The First Jonangpa

Throughout my readings on the Jonangpa in English, I’ve noticed the (all too) common attribution of either Yumo Mikyo Dorje or Dolpopa Sherab Gyaltsen as the “founder” of the Jonang tradition.[1] Though Yumowa was a major figure in the transmission of the Drö Kālachakra lineage as it was received by the Jonangpa, and was a prominent forefather of the tradition, its unlikely that he even heard the word “Jonangpa” in his lifetime.

The term was coined during the time of Kungpang Thukjé Tsöndru (1243-1313),[2] the master who later inherited the Drö Kālachakra lineage as it was transmitted through Yumowa, and the first in the lineage to settle in the valley named “Jomonang.” He was the 1st Jonangpa.

An intriguing figure, Kunpangpa studied the Kālachakra with his teacher Chöku Odzer, and seems to have spent a good deal of time at both Sakya and Ngar monasteries ― the two major establishments of Buddhist learning in Central Tibet at that time.

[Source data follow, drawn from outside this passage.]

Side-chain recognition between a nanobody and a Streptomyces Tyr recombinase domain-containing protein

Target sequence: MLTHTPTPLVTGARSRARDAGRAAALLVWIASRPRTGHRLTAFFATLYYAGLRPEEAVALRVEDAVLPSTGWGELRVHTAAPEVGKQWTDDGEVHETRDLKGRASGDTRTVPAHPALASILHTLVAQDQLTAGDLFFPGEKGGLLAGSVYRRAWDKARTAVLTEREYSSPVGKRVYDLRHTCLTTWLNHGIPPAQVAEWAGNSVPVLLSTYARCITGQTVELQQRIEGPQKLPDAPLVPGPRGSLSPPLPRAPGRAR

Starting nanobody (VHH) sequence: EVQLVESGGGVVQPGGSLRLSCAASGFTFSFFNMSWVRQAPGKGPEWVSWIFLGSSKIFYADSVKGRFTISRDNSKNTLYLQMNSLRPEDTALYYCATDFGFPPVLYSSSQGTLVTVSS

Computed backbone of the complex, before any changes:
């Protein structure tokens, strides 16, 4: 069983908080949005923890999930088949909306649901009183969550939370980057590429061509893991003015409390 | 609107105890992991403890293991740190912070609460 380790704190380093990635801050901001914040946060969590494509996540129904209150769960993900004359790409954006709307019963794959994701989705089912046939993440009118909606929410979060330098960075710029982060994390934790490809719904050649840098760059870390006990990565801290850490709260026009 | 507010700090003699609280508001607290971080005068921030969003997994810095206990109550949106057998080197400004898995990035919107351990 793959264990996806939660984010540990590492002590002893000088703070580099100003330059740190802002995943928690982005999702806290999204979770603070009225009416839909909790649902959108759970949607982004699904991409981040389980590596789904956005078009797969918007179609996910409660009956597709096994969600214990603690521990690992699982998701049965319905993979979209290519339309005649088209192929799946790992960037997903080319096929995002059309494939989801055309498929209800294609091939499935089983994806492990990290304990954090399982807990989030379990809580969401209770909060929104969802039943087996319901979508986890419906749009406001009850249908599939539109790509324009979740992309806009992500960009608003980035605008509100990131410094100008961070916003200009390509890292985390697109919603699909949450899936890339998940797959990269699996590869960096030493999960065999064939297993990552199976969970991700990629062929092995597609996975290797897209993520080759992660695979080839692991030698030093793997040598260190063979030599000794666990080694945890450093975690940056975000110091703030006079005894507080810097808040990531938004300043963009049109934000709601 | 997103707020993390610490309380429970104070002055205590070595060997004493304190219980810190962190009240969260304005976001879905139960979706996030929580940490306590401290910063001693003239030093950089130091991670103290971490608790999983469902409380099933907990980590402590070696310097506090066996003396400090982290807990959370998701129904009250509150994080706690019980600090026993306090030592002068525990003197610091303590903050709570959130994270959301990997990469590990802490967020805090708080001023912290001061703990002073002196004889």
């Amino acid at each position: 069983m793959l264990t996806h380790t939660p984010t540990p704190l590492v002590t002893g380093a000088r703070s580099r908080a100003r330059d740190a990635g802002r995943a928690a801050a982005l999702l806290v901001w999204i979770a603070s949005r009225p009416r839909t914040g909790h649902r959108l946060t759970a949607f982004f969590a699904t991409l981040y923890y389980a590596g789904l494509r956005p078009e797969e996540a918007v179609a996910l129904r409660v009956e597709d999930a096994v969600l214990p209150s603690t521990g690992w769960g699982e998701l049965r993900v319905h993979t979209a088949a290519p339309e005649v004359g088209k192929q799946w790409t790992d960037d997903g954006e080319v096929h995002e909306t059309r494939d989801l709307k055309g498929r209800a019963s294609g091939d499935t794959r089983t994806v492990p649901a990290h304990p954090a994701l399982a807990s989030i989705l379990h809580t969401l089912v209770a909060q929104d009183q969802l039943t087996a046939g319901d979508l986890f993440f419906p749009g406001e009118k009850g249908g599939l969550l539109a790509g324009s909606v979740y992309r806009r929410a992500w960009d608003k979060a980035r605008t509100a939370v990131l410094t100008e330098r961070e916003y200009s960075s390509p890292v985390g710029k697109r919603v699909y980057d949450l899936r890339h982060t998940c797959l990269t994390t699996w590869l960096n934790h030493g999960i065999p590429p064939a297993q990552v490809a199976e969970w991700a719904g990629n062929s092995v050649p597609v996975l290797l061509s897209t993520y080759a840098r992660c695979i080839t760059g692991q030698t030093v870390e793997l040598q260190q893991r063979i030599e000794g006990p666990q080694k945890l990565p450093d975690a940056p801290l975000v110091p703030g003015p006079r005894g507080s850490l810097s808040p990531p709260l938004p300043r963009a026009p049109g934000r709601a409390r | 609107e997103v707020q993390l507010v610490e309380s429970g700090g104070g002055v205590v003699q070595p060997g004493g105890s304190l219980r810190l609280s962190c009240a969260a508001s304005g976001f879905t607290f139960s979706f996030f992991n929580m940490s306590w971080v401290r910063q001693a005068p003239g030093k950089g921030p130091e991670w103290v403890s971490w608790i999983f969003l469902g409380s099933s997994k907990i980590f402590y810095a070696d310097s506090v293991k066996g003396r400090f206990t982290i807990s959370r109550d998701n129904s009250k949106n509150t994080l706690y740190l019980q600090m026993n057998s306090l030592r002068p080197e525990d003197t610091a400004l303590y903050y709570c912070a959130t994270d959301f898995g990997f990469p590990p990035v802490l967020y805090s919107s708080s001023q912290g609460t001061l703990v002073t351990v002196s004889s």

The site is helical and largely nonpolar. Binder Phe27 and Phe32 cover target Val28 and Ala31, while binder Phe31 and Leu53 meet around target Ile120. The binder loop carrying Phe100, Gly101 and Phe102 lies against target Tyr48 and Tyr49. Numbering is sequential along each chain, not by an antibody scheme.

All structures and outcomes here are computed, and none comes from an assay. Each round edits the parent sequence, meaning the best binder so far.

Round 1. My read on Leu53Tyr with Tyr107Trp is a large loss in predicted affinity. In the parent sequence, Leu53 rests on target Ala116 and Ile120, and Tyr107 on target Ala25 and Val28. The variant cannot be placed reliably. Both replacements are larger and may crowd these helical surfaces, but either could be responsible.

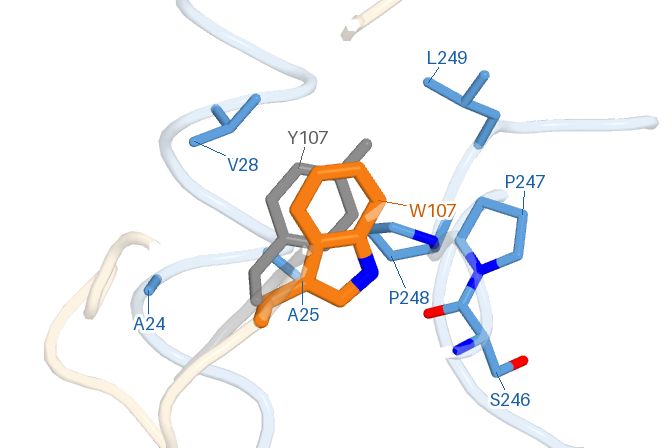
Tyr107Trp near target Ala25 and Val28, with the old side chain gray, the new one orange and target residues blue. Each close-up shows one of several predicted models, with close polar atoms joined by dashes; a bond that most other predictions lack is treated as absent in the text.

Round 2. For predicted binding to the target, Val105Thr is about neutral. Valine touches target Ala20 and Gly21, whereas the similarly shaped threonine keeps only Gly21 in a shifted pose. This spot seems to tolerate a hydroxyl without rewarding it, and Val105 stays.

Though its safe to say that he was deeply influenced by his training and experience at Sakya (as is made evident by his name listed in tantric lineage accounts of the Sakyapa), it was his concern with the Kālachakra that gives us reason to remember him today.

Kunpangpa was a synthesizer. He was concerned with bringing together the many disparate streams of esoteric transmission that were being received by the Tibetans from their Indian and Kashmiri gurus. Though this style of writing is exemplified in his condensation of the Lam ‘bras teachings according to the Sakyapa (a text that is yet to be recovered), its best found in his essential commentary (snying ‘grel) on the Kālachakra Tantra.

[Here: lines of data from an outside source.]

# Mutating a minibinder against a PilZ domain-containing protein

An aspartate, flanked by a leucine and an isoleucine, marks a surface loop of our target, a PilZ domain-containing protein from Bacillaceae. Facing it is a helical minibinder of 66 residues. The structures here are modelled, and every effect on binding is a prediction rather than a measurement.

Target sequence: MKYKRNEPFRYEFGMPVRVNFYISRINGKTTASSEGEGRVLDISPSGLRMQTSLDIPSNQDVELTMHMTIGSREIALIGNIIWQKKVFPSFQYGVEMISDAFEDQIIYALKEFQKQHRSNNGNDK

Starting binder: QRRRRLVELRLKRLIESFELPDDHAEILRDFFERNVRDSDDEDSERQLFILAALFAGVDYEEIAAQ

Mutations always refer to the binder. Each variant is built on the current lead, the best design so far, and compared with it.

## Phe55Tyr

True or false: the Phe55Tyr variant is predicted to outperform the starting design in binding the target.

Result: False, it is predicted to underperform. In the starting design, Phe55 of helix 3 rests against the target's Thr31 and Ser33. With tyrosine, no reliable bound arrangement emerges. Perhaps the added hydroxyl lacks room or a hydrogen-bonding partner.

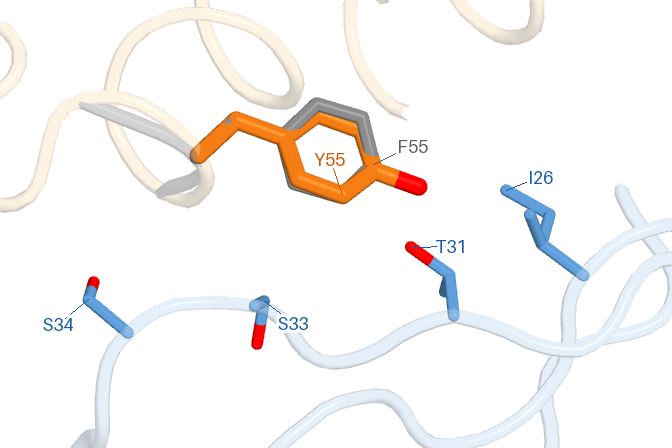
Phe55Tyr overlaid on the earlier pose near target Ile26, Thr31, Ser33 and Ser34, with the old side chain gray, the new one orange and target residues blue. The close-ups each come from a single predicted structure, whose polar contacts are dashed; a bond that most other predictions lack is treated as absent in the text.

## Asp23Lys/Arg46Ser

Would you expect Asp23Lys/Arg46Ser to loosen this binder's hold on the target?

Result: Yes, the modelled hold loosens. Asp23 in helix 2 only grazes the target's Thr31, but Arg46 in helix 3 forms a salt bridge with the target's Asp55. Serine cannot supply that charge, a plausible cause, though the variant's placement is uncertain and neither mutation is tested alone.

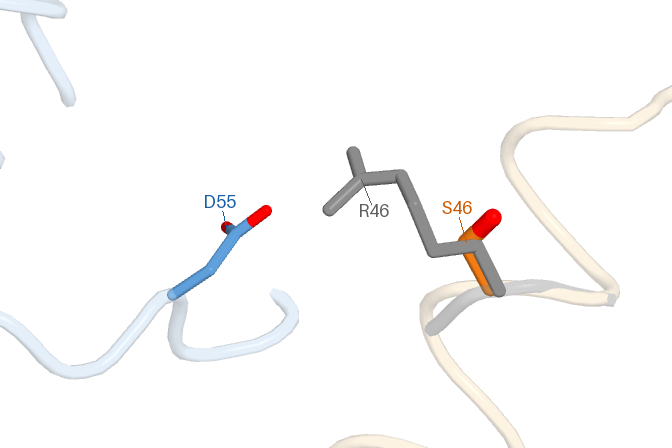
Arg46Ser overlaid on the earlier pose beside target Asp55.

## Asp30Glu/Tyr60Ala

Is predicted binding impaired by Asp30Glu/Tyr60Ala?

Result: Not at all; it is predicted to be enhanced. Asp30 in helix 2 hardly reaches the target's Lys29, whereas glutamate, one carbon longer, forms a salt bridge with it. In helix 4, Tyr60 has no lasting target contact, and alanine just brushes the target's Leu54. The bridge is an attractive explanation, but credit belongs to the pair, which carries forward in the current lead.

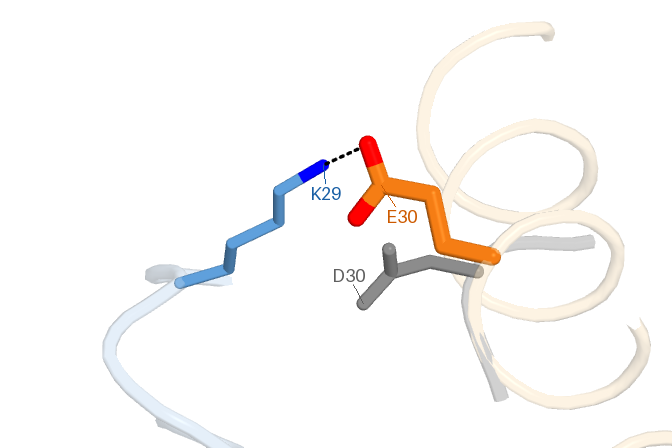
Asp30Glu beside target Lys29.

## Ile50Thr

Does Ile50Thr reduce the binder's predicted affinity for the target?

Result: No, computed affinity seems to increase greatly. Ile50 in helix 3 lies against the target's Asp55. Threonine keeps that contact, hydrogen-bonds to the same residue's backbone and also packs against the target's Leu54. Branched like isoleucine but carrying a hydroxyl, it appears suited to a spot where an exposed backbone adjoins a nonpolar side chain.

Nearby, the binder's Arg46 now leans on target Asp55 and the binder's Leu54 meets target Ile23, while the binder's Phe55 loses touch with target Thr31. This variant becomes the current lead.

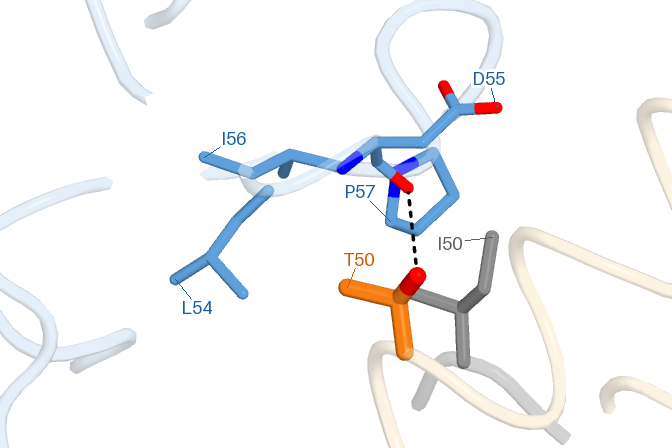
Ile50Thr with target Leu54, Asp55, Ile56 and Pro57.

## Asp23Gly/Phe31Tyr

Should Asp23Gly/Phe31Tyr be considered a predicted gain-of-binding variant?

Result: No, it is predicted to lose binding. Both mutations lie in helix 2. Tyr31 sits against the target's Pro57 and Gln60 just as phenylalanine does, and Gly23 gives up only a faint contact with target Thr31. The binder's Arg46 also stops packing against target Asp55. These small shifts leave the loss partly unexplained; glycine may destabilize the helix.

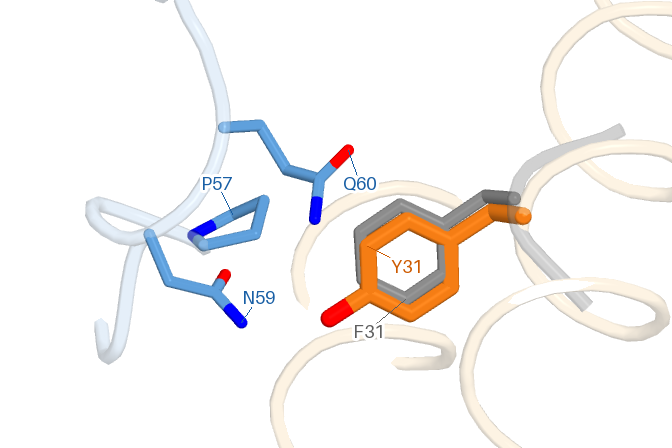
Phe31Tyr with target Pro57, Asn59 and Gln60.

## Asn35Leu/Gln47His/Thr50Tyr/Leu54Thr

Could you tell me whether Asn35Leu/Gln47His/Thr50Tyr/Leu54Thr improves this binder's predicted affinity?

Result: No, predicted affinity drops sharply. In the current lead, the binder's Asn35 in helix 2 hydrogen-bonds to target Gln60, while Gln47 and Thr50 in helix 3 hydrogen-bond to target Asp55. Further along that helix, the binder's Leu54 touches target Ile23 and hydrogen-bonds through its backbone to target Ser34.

Its understood that Kunpangpa taught his essential commentary on the root Kālachakra Tantra along with the Vimalaprabhā twice a year while living at the Great Mountain Retreat in Jomonang. This text, along with many of his shorter works, sought to condense the practice instructions on the Kālachakra’s 6-fold vajrayoga (sbyor drug, “six yogas”), integrating the 17 distinct lineages of the Kālachakra that were being transmitted from India into Tibet. These writings are the earliest records of the oral transmission lineages (snyan brgyud) of the Kālachakra, and the first extensive guidance texts (khrid yig) on the vajrayoga of the Kālachakra that were composed in Tibet.

We at Jonang Foundation have fortunately uncovered several of these rare texts. Among the works of this 1st Jonangpa, Kunpang Thukje Tsondru (Kun spangs thugs rje brtson ‘grus) are:

    • __________.

Dus ‘khor snying po’i ‘grel mchan

    • . Beijing: Dpal brtsegs bod yig dpe rnying zhib ‘jug khang, 2007. /

Dpal dus kyi ‘khor lo’i rnal ‘byor yan lag drug gi ‘grel pa snying po bsdus pa

    • . In

Gdams ngag mdzod

    , 10, 15-24. Delhi: N. Lungtok and N. Gyaltsan, 1972.
  • __________. Sbyor drug gi ngo sprod. Unpublished manuscript.
  • __________. Sngon ‘gro’i khrid yig. Unpublished manuscript.
  • __________. So sor spong dang bsam gtan gyi khrid yig. Unpublished manuscript
  • __________. Rnal ‘byor yan lag drug pa: Sha ba ri pa sbyor drug. Unpublished manuscript.
  • __________. Sha ri dbang phyug gi gzhung khrid yig. Unpublished manuscript.
  • __________. Zab lam gyi bar du dge ba’i khrid. Unpublished manuscript.
  • __________. Zab lam gyi tha mar dge ba. Unpublished manuscript.
  • __________. Bla ma’i rnal ‘byor. Unpublished manuscript.

I hope to have the occasion to comment on aspects of these early Jonang Kālachakra works in later posts, but wished to list them here as a start.


1. The most recent in-print occurrence that comes to mind is the introduction in Baker, W. Essence of Ambrosia: A Guide to Buddhist Contemplation, xv. By Tāranātha. Dharamsala: Library of Tibetan Works and Archives (LTWA), 2005.

2. For a biography of Kunpangpa, see Byang sems rgyal ba ye shes. Dpal ldan dus kyi ‘khor lo jo nang du brgyud rim bla ma’i rnam thar, 2nd edition. Beijing: Mi rigs dpe skrun khang, 2007.